Back. To Nina’s house. Where Wyatt’s probably making dinner, where Nina’s recovering on the couch with Nikita, where everything is domestic and warm and I can’t fucking breathe thinking about it, because it represents everything I have to lose.
CHRIS: Need to handle some details for the case. Tomorrow.
Three dots appear, pulse, disappear.
WYATT: Okay.
Just that. No pressure, no questions. Wyatt giving me space I didn’t ask for because he can read between the lines.
I close the laptop. Pour whiskey from the bottle I bought yesterday. Sit on the couch in the dark and try not to think about Thursday.
It doesn’t work.
Thursday I’ll walk into Vicente’s compound. Sit at his table. Eat food he’s prepared or had prepared. Make small talk with his family while pretending I’m just Chris Longo, Nina’s boyfriend, Callie’s brother, a man with no history in that house.
But Vicente knows. He knows exactly who I am, what I was, what I did while wearing Cal Logan’s face.
The night at The Coterie proved that. The way he’d looked at me, said my cover name like a caress and a threat. The recognition in his eyes when he mentioned Nina.
He’s playing with me. Has been since he walked into Nina’s office for that first session. He knows the sessions are recorded. Knows I’m listening. Every word calculated for my ears as much as Nina’s.

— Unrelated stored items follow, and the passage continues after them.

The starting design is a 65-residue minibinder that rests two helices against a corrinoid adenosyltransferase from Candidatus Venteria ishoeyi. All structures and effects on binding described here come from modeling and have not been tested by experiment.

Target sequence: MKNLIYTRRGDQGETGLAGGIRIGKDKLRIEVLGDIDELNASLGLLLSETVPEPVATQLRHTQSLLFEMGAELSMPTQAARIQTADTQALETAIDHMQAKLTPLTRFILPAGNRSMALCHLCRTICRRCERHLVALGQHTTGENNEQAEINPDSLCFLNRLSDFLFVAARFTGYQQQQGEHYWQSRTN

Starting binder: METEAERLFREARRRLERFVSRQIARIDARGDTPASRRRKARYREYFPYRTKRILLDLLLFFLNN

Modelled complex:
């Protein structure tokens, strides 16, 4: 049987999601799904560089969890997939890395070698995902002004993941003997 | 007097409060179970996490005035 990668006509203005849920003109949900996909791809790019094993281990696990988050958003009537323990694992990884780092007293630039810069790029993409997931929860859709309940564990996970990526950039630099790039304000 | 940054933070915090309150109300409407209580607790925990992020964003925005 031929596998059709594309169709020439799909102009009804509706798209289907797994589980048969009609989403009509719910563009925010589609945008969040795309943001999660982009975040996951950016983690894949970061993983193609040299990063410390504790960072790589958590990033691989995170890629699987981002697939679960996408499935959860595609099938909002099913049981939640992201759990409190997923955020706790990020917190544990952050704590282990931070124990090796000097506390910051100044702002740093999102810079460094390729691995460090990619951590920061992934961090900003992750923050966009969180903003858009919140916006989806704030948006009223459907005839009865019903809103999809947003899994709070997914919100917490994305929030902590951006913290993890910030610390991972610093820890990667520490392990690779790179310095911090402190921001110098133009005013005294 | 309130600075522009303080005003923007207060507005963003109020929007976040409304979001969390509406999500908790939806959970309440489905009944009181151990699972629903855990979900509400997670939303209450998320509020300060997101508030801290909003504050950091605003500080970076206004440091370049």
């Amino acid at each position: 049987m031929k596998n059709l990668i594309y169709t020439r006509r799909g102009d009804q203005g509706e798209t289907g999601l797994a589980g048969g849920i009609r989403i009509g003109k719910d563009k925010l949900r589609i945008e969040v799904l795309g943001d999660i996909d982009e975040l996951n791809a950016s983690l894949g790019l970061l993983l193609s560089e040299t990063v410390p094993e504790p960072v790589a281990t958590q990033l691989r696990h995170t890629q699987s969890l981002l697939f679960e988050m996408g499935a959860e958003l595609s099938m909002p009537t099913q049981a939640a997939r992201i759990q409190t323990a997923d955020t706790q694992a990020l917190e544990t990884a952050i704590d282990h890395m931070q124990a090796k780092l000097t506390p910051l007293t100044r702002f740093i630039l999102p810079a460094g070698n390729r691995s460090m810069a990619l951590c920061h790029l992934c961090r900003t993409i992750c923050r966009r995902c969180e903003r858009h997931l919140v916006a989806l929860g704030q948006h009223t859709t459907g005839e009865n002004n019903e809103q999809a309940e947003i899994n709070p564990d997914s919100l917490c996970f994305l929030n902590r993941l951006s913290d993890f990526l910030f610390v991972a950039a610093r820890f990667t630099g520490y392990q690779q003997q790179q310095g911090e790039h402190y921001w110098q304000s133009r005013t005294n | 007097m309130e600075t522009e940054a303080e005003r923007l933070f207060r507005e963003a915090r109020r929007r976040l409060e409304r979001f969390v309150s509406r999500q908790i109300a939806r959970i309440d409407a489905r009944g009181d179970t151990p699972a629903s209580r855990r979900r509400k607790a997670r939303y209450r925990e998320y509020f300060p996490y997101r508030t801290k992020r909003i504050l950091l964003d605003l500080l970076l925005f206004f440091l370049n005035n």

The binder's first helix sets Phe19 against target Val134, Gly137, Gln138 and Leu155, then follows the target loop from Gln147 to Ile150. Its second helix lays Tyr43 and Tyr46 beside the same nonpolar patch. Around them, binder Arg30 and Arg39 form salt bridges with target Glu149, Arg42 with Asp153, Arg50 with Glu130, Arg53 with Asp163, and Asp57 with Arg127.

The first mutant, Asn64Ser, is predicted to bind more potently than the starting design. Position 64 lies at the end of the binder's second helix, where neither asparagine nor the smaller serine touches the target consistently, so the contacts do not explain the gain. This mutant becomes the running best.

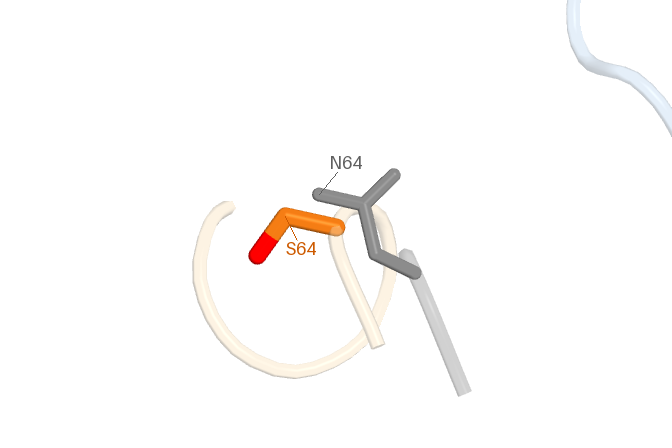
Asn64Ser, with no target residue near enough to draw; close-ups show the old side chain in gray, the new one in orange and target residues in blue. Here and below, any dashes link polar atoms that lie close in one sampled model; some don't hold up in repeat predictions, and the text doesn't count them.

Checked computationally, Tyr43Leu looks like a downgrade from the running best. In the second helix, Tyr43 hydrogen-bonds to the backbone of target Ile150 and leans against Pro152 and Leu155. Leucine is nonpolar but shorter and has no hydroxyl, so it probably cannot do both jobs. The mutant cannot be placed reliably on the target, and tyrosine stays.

My laptop is open in front of me before I consciously decide to reach for it. A few clicks and I’m in the secure server, pulling up the session recordings. Nina’s voice fills my apartment, professional and warm.
“You move around each other very naturally now. There’s a rhythm between you. How did you find your way to this dynamic?”
I should stop. Close the file. This is just hurting myself for no tactical benefit.
But then Arturo speaks, and Vicente responds, and I’m frozen.
“We were both wrong. And we were both right. But after thirty years, it didn’t matter anymore.”
“Is it different this time?”
Vicente’s voice: “You tell me, Dr. Palmer. When someone comes back into your life after a long absence—someone you thought you’d lost—is it ever the same as before?”
My breath catches. The way he said it. The weight underneath. He’s not just talking about Arturo.
I replay it. Again. Listening for subtext, for threat, for whatever game he’s running.
Nina’s response is careful, therapeutic deflection. But there’s tension underneath. Recognition that Vicente just shifted the power dynamic.
Does she know? Has she figured out that her client is the man who broke me apart and rebuilt me into something I’m still trying to escape?
No. She can’t know. I made sure of that. Insisted she assess Vicente without my history contaminating her judgment. Kept that information locked down because?—
Because operational protocol demands it. Because compartmentalization protects the mission, protects her, protects all of us. Because I wanted to protect her professional objectivity.
Or because I couldn’t stand the thought of her knowing what I became with him.
The recording continues. I let it play, Vicente’s voice washing over me like cold water.
I wake on the couch fully dressed, laptop still open on the coffee table, whiskey glass tipped on its side. The recording has stopped—I must have closed it at some point, though I don’t remember.
My phone shows six texts from Wyatt, spread across yesterday evening and this morning. Increasingly concerned. The last one just says: Call me when you’re up.
Instead of calling, I shower. Dress in fresh clothes. Make coffee and drink it too hot, letting the bitterness cut through the fog. Then I open my laptop again and pull up the second session recording.
This is strategic, I tell myself. Preparation for Thursday. Desensitization therapy—exposure to the stimulus until it loses its power.